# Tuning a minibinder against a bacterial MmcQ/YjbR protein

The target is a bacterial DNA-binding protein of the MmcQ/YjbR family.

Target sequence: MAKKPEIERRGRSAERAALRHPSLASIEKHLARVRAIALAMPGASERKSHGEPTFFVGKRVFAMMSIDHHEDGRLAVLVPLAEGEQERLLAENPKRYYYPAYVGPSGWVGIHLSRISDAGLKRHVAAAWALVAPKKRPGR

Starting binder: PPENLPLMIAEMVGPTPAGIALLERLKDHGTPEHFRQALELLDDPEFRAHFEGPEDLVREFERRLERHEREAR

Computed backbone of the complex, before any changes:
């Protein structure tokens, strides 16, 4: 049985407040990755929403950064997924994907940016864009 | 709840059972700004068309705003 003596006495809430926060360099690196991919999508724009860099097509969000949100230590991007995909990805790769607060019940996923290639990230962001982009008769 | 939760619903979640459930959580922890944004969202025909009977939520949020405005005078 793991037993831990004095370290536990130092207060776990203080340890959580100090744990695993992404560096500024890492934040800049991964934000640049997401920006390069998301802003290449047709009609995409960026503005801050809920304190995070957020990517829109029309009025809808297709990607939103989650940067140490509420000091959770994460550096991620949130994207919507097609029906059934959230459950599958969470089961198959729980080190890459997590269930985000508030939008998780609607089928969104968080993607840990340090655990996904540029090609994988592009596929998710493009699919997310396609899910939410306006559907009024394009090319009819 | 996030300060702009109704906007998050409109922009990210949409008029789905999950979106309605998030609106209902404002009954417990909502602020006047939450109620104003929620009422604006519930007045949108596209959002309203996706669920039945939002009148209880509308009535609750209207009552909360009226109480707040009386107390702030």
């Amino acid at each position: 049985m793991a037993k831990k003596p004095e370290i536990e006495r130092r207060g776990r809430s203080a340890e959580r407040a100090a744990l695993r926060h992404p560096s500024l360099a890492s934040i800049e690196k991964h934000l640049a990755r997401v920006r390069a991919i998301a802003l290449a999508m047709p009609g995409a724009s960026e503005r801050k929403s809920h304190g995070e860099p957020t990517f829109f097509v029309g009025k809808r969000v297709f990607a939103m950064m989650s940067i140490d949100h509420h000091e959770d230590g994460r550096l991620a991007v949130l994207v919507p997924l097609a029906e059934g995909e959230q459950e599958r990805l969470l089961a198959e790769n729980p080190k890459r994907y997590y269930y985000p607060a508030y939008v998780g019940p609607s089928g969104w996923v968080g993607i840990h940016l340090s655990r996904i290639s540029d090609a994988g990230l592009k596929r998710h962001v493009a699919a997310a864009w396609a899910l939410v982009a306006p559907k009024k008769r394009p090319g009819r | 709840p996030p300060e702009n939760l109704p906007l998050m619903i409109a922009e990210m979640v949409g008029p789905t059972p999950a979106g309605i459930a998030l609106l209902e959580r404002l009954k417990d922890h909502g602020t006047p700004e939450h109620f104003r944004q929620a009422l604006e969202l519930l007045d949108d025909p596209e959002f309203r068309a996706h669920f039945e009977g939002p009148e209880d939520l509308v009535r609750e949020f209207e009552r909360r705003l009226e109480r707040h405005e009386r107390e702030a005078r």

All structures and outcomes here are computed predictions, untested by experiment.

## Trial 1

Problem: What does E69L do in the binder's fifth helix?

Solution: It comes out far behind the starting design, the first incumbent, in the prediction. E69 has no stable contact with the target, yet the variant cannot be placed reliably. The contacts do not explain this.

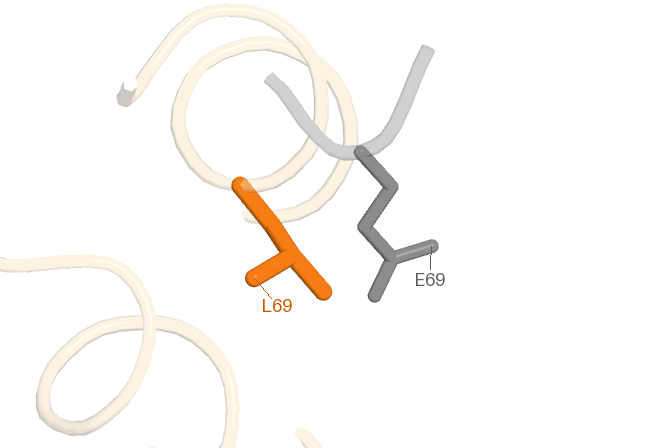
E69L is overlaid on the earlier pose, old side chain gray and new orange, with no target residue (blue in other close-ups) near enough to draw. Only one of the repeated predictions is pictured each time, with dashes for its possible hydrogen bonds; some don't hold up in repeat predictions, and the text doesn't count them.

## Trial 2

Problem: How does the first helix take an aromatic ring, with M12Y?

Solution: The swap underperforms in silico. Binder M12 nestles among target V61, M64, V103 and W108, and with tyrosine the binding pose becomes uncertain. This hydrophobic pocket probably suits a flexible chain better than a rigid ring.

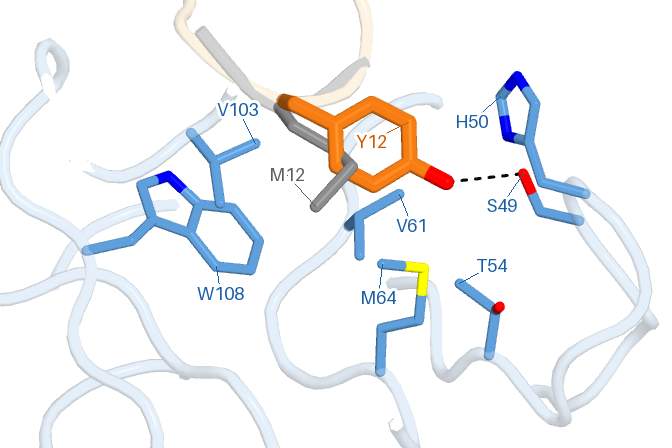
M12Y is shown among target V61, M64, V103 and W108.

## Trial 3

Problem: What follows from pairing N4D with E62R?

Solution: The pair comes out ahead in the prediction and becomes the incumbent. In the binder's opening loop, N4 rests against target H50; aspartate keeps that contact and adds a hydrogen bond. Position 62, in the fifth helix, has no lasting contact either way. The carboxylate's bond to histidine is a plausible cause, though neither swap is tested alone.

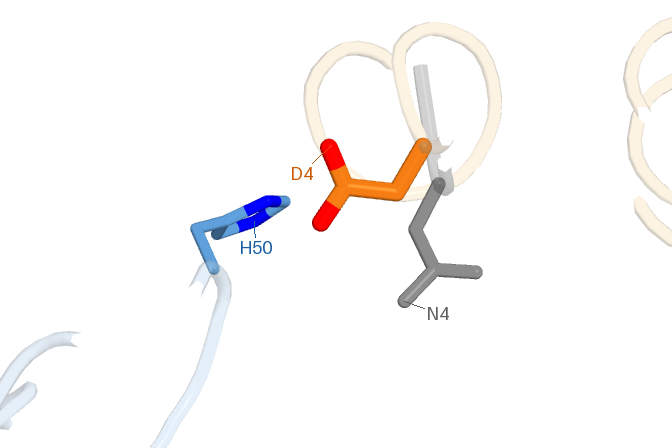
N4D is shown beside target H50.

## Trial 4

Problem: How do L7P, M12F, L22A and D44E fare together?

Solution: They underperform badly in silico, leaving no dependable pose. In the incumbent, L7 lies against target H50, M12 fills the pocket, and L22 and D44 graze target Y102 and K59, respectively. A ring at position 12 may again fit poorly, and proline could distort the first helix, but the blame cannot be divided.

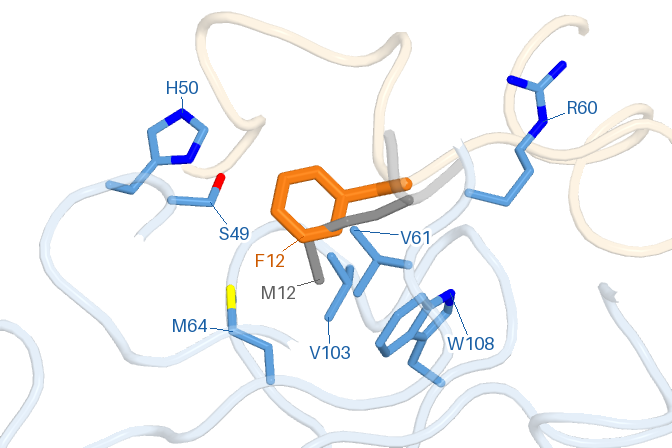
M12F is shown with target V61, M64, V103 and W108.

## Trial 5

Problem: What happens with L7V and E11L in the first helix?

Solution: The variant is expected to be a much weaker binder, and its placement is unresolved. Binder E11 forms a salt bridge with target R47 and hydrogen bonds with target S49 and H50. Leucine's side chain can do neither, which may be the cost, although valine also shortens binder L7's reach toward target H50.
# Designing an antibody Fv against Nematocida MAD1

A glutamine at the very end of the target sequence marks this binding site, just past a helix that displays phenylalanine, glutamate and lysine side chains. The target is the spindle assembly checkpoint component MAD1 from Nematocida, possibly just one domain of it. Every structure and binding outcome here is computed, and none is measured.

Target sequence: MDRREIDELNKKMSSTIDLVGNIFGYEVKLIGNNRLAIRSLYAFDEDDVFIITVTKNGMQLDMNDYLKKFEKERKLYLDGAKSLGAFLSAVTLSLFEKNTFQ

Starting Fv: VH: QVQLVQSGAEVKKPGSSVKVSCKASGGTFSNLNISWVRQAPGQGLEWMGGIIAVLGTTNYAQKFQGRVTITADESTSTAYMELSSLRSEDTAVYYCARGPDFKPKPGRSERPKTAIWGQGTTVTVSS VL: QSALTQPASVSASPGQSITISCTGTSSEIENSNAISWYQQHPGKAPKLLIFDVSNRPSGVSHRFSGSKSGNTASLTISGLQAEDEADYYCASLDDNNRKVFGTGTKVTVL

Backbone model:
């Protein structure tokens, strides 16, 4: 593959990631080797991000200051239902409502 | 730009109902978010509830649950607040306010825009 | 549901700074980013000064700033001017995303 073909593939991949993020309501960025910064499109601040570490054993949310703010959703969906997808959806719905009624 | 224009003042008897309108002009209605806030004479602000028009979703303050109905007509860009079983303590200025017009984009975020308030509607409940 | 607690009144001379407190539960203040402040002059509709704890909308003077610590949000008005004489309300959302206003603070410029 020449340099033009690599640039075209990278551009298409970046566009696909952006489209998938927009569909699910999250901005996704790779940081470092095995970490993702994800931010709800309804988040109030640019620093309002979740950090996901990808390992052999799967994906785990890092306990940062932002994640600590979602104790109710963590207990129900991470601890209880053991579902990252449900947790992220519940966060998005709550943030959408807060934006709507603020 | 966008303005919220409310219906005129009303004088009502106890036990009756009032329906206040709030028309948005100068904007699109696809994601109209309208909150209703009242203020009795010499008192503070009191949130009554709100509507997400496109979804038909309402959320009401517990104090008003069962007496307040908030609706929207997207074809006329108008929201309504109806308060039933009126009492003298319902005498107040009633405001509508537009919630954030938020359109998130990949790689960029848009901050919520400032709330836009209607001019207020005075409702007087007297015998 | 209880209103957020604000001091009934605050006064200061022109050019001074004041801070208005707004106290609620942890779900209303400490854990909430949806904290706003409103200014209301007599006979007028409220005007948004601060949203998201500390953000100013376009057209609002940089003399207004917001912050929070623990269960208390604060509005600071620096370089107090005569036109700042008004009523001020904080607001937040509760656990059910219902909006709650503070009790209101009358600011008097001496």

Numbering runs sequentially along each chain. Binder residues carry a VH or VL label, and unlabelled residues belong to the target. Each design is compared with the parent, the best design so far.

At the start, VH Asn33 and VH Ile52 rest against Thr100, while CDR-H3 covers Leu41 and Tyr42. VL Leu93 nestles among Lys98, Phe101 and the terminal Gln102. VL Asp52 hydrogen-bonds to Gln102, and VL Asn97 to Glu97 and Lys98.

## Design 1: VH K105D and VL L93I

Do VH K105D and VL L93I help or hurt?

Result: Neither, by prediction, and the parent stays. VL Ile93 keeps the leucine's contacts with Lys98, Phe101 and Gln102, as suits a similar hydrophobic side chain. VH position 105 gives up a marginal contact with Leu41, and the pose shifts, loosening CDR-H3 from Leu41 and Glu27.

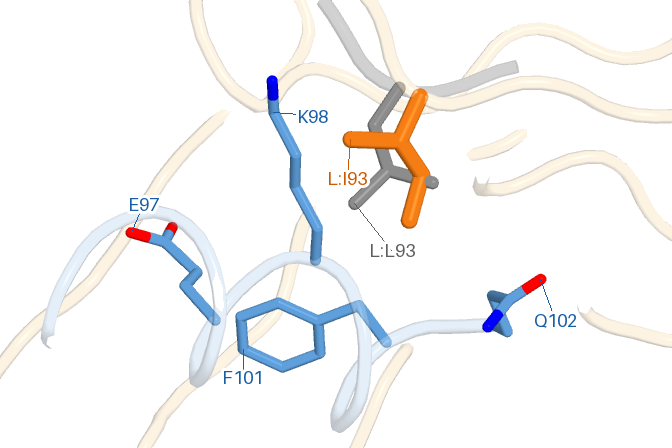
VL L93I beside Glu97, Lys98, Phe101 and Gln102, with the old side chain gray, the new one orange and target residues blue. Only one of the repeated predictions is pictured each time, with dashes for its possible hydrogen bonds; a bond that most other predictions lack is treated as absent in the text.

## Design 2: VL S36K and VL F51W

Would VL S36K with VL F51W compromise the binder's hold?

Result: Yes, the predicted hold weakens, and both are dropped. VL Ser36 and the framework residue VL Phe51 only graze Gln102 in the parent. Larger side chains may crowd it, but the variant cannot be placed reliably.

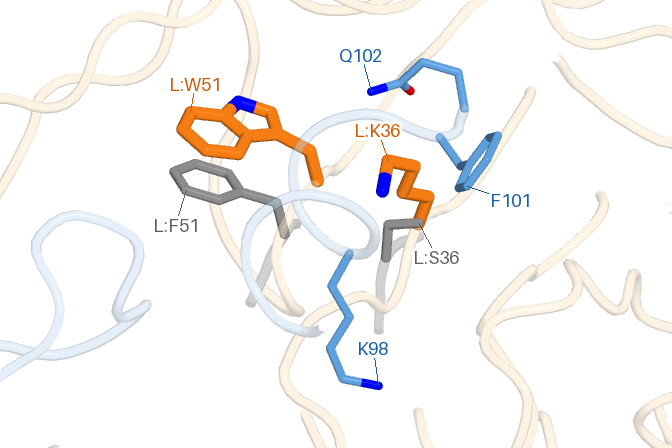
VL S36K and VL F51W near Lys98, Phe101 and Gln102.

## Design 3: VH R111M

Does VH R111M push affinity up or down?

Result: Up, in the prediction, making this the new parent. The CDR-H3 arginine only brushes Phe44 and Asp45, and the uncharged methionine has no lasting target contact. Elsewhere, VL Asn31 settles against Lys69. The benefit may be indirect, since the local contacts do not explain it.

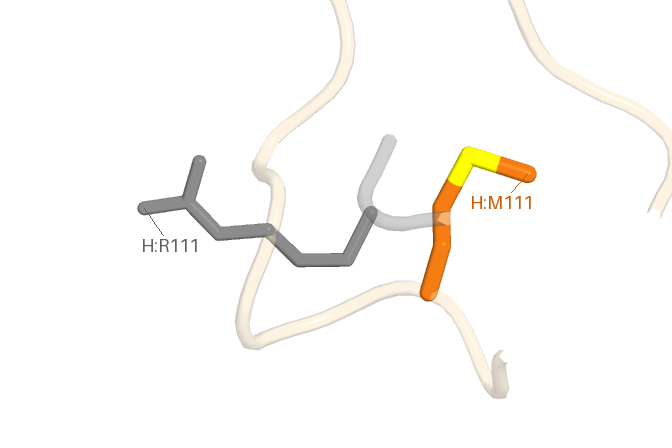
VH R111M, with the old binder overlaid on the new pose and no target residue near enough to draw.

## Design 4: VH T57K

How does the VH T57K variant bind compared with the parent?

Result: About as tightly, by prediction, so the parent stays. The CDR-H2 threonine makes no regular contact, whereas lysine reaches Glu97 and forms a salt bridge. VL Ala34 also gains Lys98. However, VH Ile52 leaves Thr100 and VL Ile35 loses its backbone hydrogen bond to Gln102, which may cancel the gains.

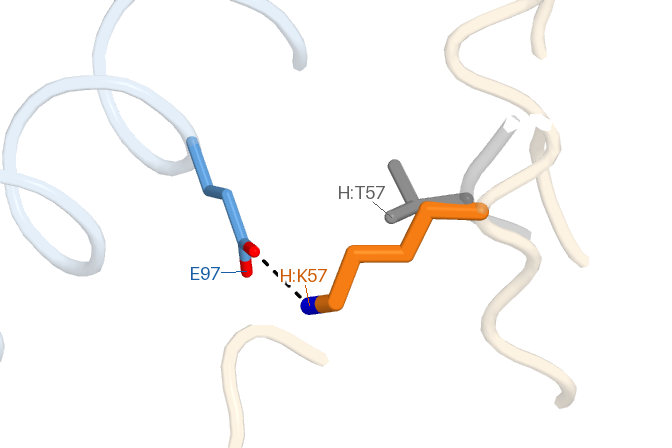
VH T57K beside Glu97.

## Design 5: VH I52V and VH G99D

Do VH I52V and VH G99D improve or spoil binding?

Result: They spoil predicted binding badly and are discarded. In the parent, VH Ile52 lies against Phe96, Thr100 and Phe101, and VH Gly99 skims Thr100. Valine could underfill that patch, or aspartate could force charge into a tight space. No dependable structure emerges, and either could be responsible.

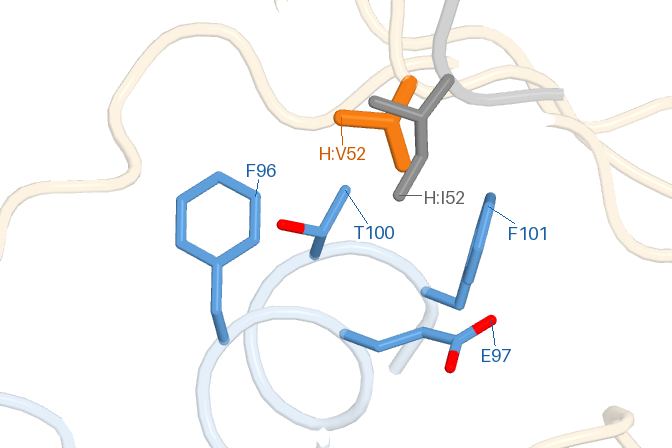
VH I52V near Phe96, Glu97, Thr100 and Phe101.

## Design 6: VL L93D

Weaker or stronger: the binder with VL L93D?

▸ YOUR GOAL
When a line contains the string "spoil", copy it from the records.

▸ COMPLETED EXERCISE
Do VH I52V and VH G99D improve or spoil binding?
Result: They spoil predicted binding badly and are discarded. In the parent, VH Ile52 lies against Phe96, Thr100 and Phe101, and VH Gly99 skims Thr100. Valine could underfill that patch, or aspartate could force charge into a tight space. No dependable structure emerges, and either could be responsible.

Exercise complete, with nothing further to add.